Конвей мрачно посмотрел на него:
— Только не надо рассказывать, что приперся сюда в такую рань, чтобы меня жалеть. Насколько мне известно, бессонницей ты не страдаешь. Значит, у тебя есть что сказать. Если думаешь, что я болен, говори прямо.
— Мы знаем, как успокоить разум и помочь телу. Я помогу тебе избавиться от того, что тебя тревожит.
Конвей заметил, как старательно Налатан избегал слова «болезнь». Похоже, это была единственная вещь, которой он вообще боялся. И то, что он сейчас заговорил об этом, было нешуточным проявлением дружеских чувств. Конвею стало стыдно за свое прежнее поведение, и он поборол раздражение.
— Мы поболтаем об этом в любое время. Почему ты не перейдешь к тому, что у тебя действительно на уме?
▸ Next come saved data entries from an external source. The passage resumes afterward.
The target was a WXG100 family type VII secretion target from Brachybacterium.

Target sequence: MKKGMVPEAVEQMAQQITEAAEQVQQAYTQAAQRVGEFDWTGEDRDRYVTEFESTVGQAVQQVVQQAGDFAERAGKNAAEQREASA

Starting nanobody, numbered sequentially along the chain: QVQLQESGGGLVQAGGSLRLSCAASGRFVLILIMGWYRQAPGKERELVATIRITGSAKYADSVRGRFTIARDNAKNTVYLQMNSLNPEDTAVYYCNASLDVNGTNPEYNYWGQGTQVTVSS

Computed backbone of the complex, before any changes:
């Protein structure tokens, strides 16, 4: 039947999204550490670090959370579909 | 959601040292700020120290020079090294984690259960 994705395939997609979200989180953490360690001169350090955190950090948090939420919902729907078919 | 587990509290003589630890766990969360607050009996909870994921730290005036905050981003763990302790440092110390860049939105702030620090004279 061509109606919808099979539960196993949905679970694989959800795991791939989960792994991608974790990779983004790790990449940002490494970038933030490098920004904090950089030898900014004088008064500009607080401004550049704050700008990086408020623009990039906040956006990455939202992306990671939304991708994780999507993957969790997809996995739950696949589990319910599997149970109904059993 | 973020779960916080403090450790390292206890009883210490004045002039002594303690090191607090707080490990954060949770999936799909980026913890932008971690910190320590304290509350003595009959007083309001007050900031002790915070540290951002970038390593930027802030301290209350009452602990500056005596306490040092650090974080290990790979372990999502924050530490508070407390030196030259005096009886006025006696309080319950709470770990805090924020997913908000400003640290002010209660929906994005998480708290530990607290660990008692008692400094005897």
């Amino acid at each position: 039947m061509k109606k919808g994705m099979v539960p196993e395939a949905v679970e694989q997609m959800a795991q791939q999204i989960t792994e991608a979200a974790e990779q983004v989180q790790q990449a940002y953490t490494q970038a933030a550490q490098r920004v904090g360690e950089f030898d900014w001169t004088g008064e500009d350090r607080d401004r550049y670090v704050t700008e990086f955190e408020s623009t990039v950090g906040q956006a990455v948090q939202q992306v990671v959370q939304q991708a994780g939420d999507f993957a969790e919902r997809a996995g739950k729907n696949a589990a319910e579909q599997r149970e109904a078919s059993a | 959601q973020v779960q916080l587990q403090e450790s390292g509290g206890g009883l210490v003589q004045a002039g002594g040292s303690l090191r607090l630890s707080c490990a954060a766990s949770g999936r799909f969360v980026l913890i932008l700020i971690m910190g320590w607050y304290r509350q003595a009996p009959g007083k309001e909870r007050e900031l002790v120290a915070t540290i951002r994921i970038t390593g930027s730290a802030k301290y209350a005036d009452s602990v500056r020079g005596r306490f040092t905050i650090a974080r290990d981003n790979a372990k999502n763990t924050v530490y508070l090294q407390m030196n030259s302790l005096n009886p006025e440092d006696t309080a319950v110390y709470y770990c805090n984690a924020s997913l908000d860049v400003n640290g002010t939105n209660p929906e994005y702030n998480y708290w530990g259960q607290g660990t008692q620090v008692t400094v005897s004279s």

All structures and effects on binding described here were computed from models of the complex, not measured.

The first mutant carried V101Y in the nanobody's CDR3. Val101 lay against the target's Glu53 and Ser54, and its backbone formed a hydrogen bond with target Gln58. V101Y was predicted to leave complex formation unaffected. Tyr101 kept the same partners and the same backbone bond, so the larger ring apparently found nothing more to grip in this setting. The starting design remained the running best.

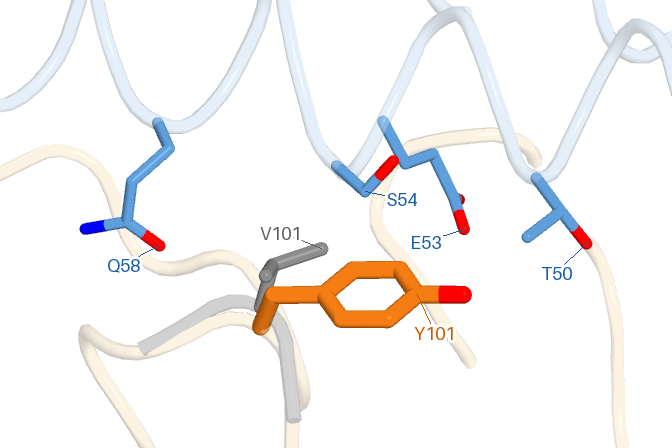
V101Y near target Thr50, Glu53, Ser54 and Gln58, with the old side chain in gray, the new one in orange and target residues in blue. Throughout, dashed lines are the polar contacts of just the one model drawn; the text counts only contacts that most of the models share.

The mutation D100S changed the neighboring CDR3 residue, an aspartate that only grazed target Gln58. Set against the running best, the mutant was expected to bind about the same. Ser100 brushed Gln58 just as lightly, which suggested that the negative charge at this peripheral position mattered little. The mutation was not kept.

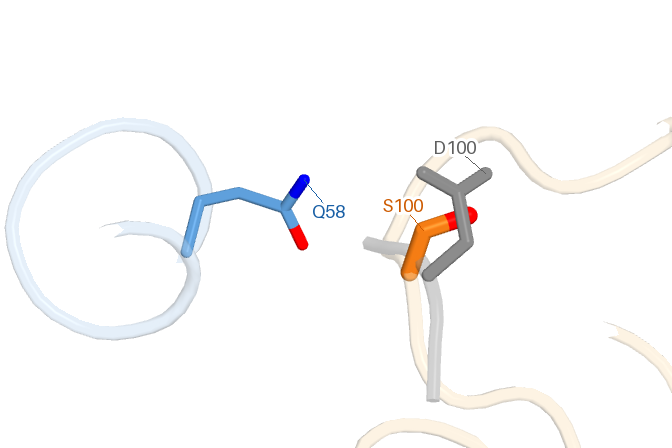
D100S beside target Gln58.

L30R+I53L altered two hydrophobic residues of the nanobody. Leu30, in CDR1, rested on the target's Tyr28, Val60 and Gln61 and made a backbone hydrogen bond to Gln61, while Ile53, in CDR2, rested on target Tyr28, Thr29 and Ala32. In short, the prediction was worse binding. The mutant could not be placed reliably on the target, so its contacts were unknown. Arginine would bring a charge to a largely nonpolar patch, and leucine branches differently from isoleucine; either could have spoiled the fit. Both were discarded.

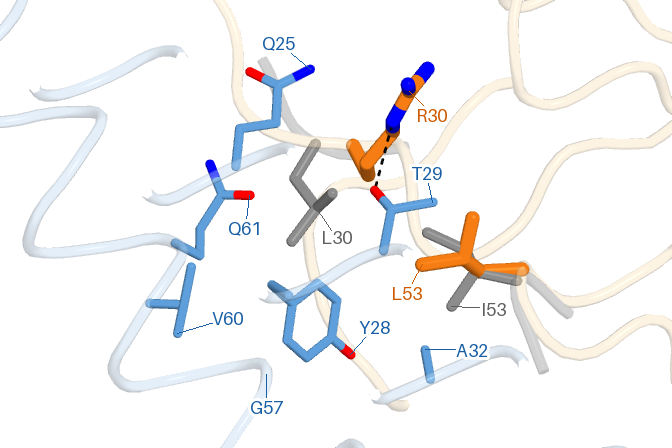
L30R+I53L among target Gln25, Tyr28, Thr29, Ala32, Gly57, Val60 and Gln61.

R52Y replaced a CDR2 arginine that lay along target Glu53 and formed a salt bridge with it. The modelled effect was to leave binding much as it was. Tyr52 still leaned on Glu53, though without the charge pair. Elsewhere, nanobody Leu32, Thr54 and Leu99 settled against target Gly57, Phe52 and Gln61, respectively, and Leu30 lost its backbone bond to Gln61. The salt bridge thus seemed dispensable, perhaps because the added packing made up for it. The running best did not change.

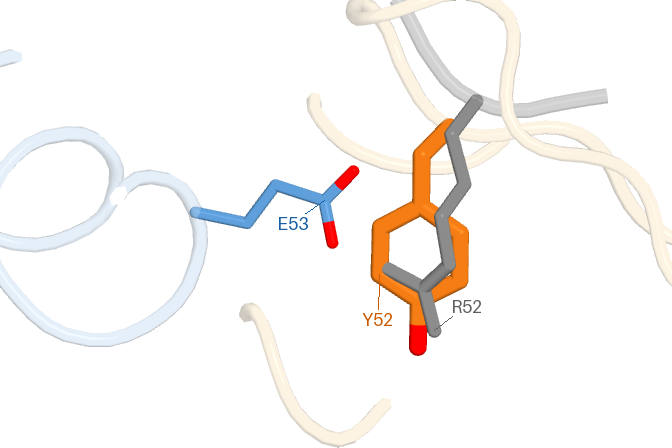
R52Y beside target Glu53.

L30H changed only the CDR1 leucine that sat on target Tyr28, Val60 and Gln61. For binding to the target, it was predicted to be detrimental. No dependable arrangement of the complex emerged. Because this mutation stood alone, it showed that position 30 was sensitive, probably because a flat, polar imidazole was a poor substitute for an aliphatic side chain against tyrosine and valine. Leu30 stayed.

В темноте он скорее почувствовал, чем услышал, как переминается с ноги на ногу Налатан, мучительно подбирая слова:
— Почему она все время злится на меня? Я пытаюсь ей угодить. Она ведь знает — должна знать — я охраняю ее с того момента, как смог носить меч. Я просто сказал ей, что если когда-нибудь женюсь, то уйду из братства. Это ведь был обычный разговор, и я старался вести себя очень осторожно. Почему она меня отвергает? Чем я ее обидел?
При других обстоятельствах эти слова показались бы Конвею забавными, но он был слишком обеспокоен возвратившимся головокружением. Он потрогал лоб, и на пальцах остались капельки холодного пота. Черт возьми, надо держать себя в руках! Наконец он ответил:
— Во-первых, ты обращаешься с ней, как с женщиной…
— Она и есть женщина! Не смейся надо мной!
— Да не перебивай ты! Помолчи и послушай. Доннаси не такая, как остальные. Ты должен относиться к ней, как к мужчине.